The two military command boarding schools operating in the 2020s are the Military Command Boarding School next to the Reali School in Haifa and the Military Command Boarding School Or Etzion in Merkaz Shapira. In the past, another military boarding school operated in the Glilot area, whose students studied at the Herzliya Hebrew Gymnasium.

==History==
After the Israeli War of Independence, a manpower crisis began in the IDF. In order to address the crisis, the IDF turned to the education system, and despite its success in establishing the academic reserve, it encountered resistance to introducing a military curriculum into high schools in the country. The idea of military boarding schools was discussed in the early 1950s of the 20th century, but was opposed by the Ministry of Education. In light of this, the Training Department of the IDF contacted Joseph Bentwich, director of the upper division of the Reali School in Beit Biram in Haifa, and in March 1952, after extensive correspondence, Bentwich expressed in a letter to Chief of Staff Yigael Yadin his willingness to establish a military boarding school near Beit Biram. Despite this willingness, Bentwich expressed many objections to the boarding school, and only after a conversation with Defense Minister David Ben-Gurion did he agree to establish the boarding school. On 10 October 1953, the first class began, and the official initiation ceremony took place on 22 October 1953.

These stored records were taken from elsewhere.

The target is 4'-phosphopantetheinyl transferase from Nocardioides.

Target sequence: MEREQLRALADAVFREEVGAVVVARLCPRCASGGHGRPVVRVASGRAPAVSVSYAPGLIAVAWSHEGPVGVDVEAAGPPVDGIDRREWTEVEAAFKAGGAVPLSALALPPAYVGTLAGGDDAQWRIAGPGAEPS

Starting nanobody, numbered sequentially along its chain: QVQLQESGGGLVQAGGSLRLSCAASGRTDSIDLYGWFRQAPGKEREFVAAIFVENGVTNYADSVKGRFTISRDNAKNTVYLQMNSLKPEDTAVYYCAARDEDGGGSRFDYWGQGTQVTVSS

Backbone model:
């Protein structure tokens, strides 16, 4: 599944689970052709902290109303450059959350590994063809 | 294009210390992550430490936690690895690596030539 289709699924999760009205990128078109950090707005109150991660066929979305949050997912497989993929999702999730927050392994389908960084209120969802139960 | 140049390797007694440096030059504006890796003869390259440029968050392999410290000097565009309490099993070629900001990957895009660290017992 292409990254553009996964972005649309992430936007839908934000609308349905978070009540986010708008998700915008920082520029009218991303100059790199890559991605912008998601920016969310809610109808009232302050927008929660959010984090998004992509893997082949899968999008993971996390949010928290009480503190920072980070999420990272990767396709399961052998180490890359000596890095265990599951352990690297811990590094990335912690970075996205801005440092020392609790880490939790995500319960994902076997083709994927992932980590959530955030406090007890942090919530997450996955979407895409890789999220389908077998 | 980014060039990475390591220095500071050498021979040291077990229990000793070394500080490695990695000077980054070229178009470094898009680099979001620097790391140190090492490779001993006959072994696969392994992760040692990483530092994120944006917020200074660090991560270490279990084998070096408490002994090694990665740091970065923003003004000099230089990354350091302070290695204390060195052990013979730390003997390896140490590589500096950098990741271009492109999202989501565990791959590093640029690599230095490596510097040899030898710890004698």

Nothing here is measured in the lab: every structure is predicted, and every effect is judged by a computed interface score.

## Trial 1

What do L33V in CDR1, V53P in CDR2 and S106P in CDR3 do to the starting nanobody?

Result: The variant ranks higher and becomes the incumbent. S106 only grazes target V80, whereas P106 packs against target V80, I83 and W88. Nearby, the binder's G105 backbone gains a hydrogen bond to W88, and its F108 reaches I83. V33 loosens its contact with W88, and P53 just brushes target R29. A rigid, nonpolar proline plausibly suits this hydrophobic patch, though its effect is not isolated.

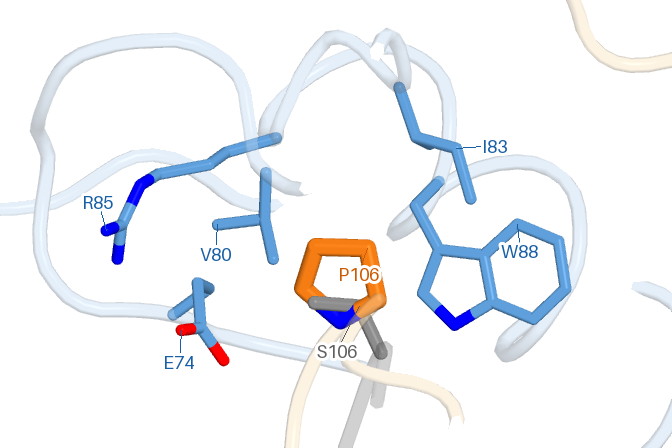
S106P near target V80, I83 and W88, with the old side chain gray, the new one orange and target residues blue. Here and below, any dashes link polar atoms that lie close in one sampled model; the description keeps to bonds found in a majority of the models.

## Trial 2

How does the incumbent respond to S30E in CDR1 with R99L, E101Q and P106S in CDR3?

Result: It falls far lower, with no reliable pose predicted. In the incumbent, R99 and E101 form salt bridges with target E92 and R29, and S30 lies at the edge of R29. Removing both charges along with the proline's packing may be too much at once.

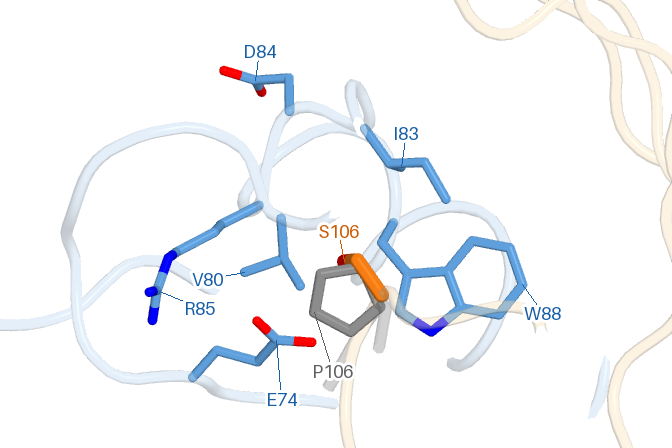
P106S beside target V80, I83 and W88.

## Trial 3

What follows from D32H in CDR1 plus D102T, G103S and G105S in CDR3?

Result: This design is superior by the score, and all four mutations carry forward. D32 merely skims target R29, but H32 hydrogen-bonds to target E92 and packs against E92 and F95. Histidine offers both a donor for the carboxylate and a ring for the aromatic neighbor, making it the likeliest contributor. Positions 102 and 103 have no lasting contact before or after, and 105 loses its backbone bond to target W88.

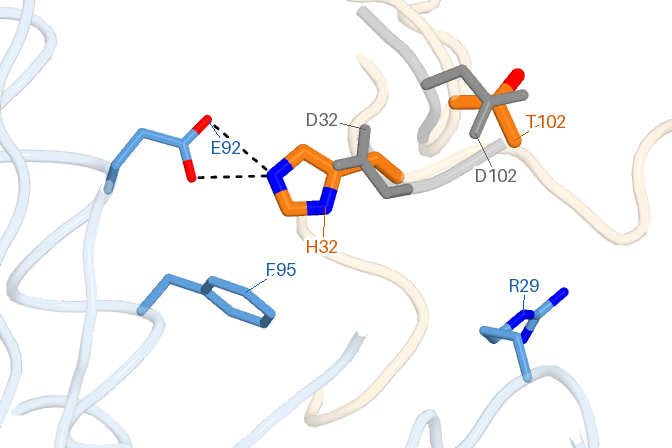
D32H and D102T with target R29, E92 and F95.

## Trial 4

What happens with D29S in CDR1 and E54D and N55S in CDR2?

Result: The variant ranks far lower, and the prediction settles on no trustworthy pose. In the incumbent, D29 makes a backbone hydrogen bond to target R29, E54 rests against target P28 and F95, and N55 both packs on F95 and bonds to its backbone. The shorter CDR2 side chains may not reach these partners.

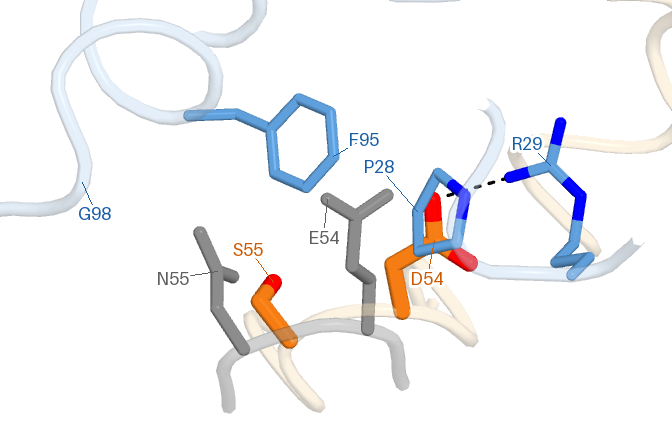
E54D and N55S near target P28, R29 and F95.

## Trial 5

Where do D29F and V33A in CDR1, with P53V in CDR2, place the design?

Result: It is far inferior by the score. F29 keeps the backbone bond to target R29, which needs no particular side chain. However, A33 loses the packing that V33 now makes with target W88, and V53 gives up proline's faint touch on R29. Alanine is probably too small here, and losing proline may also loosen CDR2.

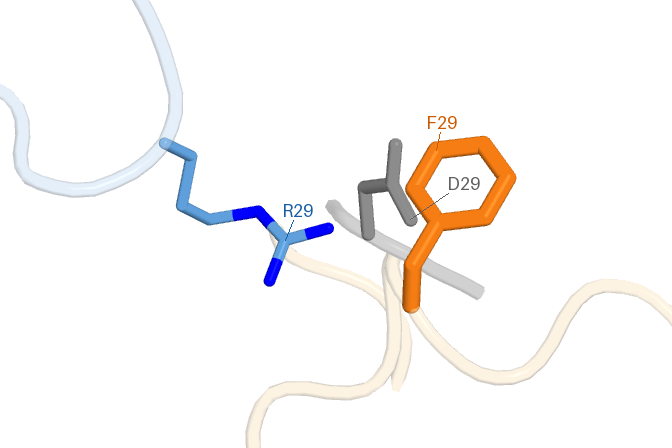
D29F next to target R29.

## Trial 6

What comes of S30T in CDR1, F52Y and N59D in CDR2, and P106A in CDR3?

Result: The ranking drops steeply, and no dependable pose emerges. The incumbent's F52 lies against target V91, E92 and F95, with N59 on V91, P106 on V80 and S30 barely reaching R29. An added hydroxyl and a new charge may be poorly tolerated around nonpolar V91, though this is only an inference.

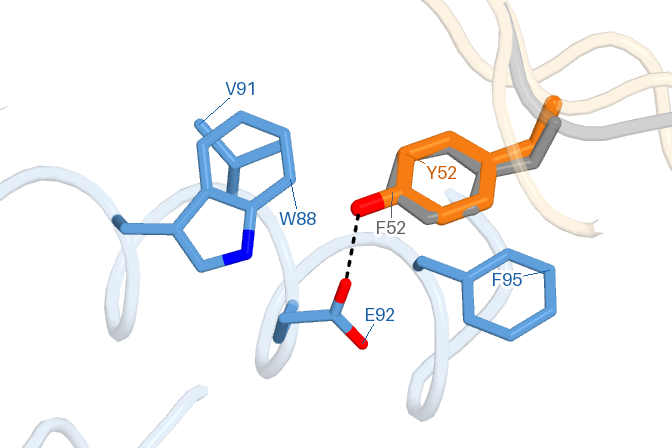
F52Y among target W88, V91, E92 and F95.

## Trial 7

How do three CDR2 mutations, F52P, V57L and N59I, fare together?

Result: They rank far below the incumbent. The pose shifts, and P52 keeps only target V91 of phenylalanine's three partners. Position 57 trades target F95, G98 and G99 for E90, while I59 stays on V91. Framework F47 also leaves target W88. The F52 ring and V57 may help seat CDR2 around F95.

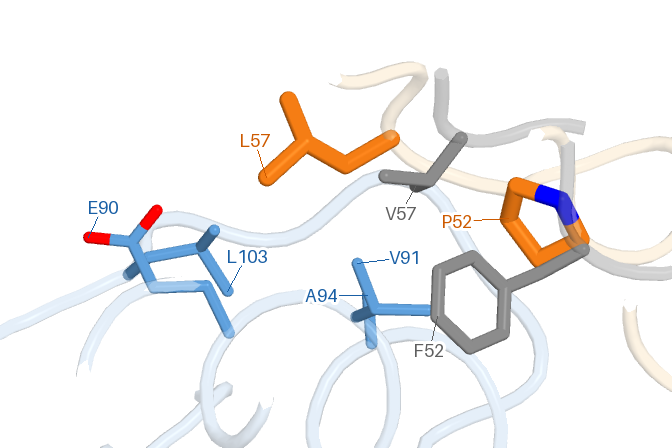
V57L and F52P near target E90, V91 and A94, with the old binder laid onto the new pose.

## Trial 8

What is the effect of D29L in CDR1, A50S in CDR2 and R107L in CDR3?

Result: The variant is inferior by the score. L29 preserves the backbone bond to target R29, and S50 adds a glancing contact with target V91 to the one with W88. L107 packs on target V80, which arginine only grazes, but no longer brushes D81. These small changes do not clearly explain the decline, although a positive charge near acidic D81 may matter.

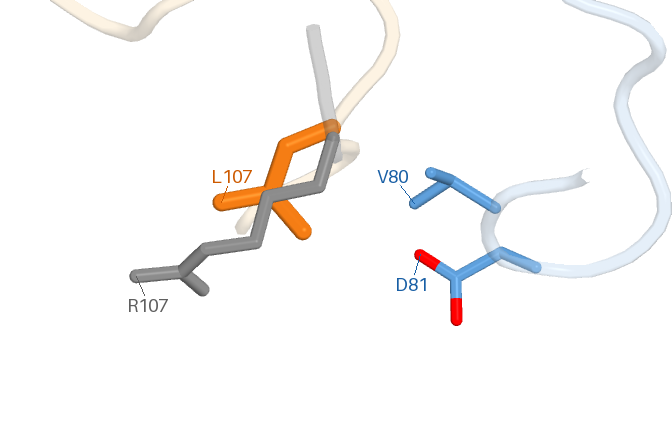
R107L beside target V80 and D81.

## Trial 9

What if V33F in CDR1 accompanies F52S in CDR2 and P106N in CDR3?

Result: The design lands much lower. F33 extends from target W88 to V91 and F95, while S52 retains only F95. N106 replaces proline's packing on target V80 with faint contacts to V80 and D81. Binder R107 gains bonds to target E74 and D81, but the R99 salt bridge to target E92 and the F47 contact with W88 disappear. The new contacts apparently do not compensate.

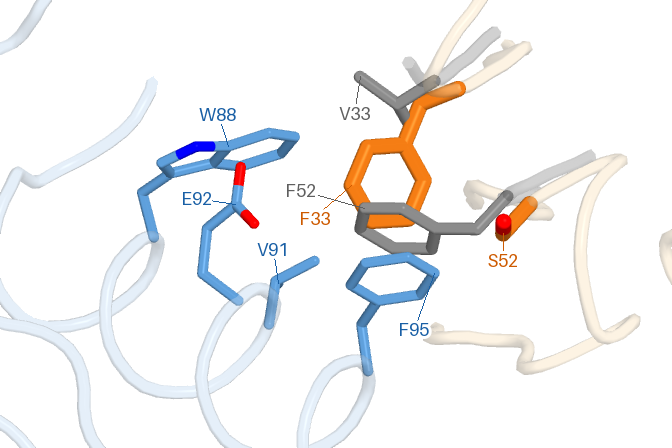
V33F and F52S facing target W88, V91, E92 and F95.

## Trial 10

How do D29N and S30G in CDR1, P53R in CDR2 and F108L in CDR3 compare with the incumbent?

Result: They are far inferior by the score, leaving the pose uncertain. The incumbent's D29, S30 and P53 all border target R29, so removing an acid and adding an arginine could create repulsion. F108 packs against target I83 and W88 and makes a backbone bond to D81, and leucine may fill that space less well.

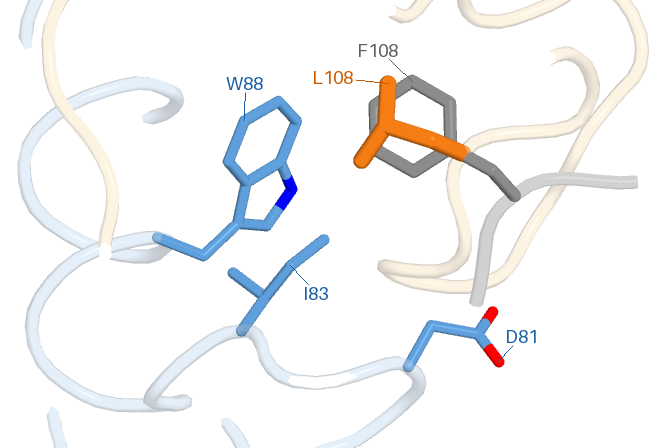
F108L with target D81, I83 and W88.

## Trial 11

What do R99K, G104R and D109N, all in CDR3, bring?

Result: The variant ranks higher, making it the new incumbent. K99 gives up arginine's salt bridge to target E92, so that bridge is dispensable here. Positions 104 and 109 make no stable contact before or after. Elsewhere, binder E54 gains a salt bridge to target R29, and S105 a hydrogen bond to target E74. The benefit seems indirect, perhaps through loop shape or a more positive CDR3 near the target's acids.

The military boarding school in Haifa was founded in the name and memory of Aharon Biram, son of Arthur Biram, a graduate of the Reali School and an Air Force pilot, who was killed in the line of duty in 1951.

The first commander of the boarding school was Major Zvi Zellner, who designed the patterns of its activity. In 1965, another boarding school was established in Tel Aviv-Yafo at the Glilot Camps, where the students studied at Herzliya Hebrew Gymnasium. In the 1980s, a religious military boarding school was established in combination with studies at Yeshiva Or Etzion in Merkaz Shapira.

The military boarding school in Tel Aviv operated until its closure in 1984, and over the years, 16 classes completed their education there.

In 1992, a decision was made in principle to transform the military boarding school in Haifa into a pre-military college, where graduates, who chose to do so, remained within the framework of the boarding school and pursued academic studies towards a bachelor's degree at the University of Haifa for two years, after which they were drafted into full military service. This program continued until 1997, after which the boarding school returned to the format of regular high school studies.

Starting with the 19th class (1999–2003), women are also educated at the boarding school. As of January 2024, 17 female boarding school graduates have reached the positions of company commander at least.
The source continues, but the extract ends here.